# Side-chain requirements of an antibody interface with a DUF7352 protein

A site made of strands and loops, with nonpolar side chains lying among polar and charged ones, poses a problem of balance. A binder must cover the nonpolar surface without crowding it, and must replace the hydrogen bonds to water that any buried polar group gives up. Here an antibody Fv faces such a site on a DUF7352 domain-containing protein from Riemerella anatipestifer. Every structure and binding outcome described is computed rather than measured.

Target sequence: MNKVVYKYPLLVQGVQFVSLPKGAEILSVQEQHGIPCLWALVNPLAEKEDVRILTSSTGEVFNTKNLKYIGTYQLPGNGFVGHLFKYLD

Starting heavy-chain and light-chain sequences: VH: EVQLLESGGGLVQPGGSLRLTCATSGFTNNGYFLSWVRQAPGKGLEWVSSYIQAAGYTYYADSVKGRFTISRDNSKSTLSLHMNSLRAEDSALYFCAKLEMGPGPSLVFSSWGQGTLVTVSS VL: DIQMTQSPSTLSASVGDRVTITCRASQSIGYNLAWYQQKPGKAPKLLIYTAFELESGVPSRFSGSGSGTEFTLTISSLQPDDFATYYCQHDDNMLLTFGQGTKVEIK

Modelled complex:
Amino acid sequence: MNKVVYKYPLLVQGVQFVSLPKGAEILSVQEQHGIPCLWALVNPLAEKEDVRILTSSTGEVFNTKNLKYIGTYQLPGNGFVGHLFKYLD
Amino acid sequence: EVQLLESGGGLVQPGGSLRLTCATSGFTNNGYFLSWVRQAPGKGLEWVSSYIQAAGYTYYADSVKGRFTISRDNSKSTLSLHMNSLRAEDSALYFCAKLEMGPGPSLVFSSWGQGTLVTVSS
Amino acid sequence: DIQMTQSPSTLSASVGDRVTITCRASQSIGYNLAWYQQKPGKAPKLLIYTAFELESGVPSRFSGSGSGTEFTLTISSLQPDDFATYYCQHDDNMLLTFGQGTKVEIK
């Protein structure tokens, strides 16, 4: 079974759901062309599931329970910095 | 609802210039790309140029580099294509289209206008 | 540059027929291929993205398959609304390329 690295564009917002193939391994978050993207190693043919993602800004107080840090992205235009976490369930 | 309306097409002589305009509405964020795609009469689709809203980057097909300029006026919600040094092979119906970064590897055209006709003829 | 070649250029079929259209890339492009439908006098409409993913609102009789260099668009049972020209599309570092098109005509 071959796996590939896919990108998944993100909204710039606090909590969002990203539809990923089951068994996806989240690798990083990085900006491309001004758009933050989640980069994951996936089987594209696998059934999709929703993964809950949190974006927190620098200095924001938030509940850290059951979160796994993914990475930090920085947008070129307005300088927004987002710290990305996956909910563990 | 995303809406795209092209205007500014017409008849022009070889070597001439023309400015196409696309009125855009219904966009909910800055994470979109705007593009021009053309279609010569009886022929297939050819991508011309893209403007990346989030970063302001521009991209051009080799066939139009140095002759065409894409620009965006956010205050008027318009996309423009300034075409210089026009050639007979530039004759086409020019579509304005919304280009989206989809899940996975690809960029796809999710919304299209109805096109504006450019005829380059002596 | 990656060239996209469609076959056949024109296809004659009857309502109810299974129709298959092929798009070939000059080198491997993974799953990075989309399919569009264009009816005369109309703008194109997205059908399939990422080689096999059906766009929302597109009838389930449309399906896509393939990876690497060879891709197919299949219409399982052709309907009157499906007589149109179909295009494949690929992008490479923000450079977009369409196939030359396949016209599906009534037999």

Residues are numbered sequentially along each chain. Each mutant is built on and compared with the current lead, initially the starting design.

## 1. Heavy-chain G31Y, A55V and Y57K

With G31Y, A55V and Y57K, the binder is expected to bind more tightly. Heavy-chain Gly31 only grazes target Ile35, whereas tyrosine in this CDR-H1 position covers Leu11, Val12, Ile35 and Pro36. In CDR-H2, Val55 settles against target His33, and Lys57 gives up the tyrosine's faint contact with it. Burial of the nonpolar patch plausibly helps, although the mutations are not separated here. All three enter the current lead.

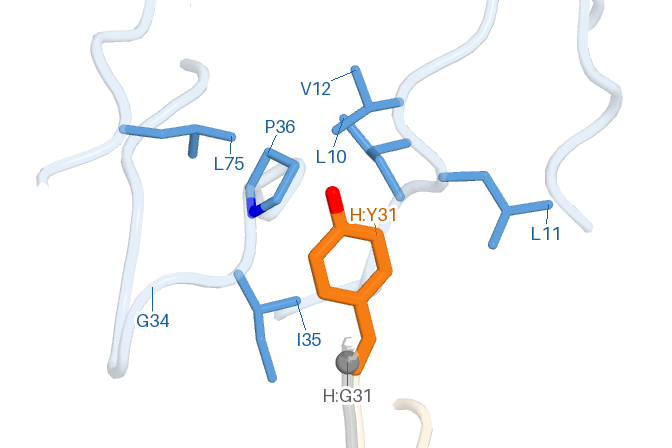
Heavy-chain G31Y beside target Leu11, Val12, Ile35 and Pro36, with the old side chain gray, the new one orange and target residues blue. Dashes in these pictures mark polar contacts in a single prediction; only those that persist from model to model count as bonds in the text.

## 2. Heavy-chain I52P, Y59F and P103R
──────────────────────────────
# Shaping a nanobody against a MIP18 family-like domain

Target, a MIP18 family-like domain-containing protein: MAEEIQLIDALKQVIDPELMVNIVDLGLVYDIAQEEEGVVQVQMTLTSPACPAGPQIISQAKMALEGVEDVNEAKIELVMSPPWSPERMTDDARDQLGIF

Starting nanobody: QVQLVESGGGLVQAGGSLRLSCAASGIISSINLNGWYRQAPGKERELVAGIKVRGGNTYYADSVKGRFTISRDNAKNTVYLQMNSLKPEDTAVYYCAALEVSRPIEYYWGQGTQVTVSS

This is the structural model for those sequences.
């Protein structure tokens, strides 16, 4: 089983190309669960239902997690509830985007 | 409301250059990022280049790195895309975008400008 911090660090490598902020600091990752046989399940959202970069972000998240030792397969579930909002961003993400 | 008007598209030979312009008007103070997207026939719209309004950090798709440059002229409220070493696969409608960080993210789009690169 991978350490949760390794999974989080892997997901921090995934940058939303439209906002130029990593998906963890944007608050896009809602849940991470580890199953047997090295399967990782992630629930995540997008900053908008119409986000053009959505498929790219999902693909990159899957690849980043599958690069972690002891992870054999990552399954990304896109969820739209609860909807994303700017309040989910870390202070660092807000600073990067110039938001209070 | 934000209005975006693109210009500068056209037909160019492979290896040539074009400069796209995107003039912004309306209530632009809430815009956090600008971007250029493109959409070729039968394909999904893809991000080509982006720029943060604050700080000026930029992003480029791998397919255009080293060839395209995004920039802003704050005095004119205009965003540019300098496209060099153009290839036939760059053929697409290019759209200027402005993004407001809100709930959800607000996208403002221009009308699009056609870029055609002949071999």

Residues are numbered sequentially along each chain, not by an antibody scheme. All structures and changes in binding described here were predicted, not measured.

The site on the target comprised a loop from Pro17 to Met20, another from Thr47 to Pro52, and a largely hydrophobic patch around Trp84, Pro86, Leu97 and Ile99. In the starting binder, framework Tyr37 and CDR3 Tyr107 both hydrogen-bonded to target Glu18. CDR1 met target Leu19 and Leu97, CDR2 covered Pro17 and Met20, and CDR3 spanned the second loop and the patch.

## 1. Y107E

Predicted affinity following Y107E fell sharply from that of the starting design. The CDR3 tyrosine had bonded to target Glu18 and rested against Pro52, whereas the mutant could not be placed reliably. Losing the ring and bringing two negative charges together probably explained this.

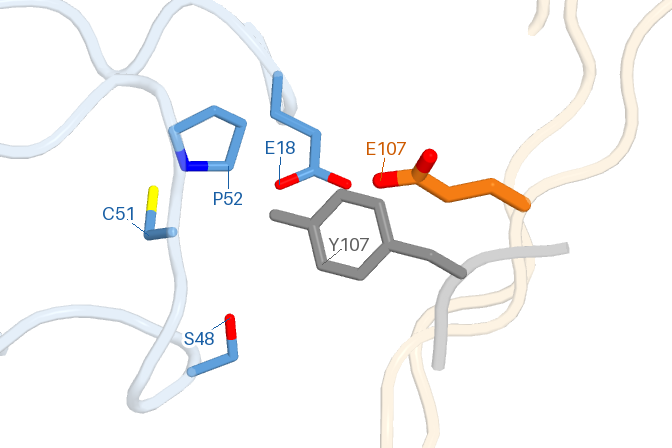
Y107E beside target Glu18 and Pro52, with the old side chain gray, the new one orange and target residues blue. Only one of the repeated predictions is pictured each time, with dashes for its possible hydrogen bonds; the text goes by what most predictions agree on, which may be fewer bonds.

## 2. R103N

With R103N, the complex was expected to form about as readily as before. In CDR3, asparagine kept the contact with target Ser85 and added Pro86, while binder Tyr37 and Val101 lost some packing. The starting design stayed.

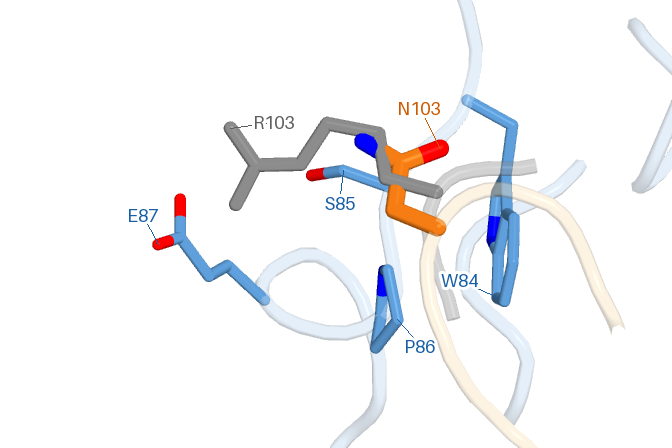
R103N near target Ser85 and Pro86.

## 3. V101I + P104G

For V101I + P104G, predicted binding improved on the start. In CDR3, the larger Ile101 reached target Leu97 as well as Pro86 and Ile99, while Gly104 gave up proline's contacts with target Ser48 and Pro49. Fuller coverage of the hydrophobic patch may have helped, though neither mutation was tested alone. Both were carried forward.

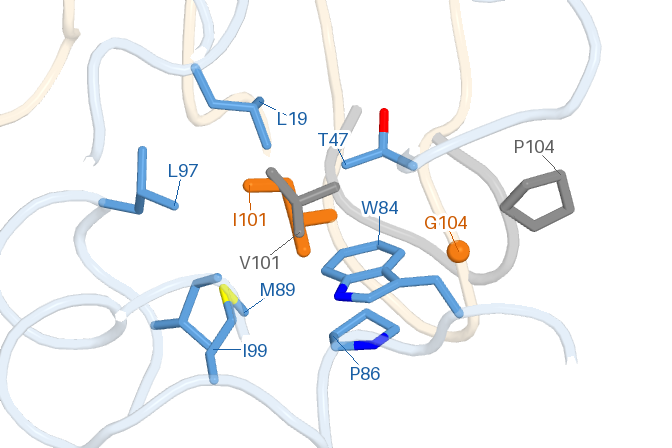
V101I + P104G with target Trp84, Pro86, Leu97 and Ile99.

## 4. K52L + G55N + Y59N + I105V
──────────────────────────────
* **Work order**:
After locating the line containing "With R103N, the" in the entries above, return it and every line after it exactly, ending at the line containing "## 3. V101I + P104G", without pictures.

* **Task answer**:
With R103N, the complex was expected to form about as readily as before. In CDR3, asparagine kept the contact with target Ser85 and added Pro86, while binder Tyr37 and Val101 lost some packing. The starting design stayed.

R103N near target Ser85 and Pro86.

## 3. V101I + P104G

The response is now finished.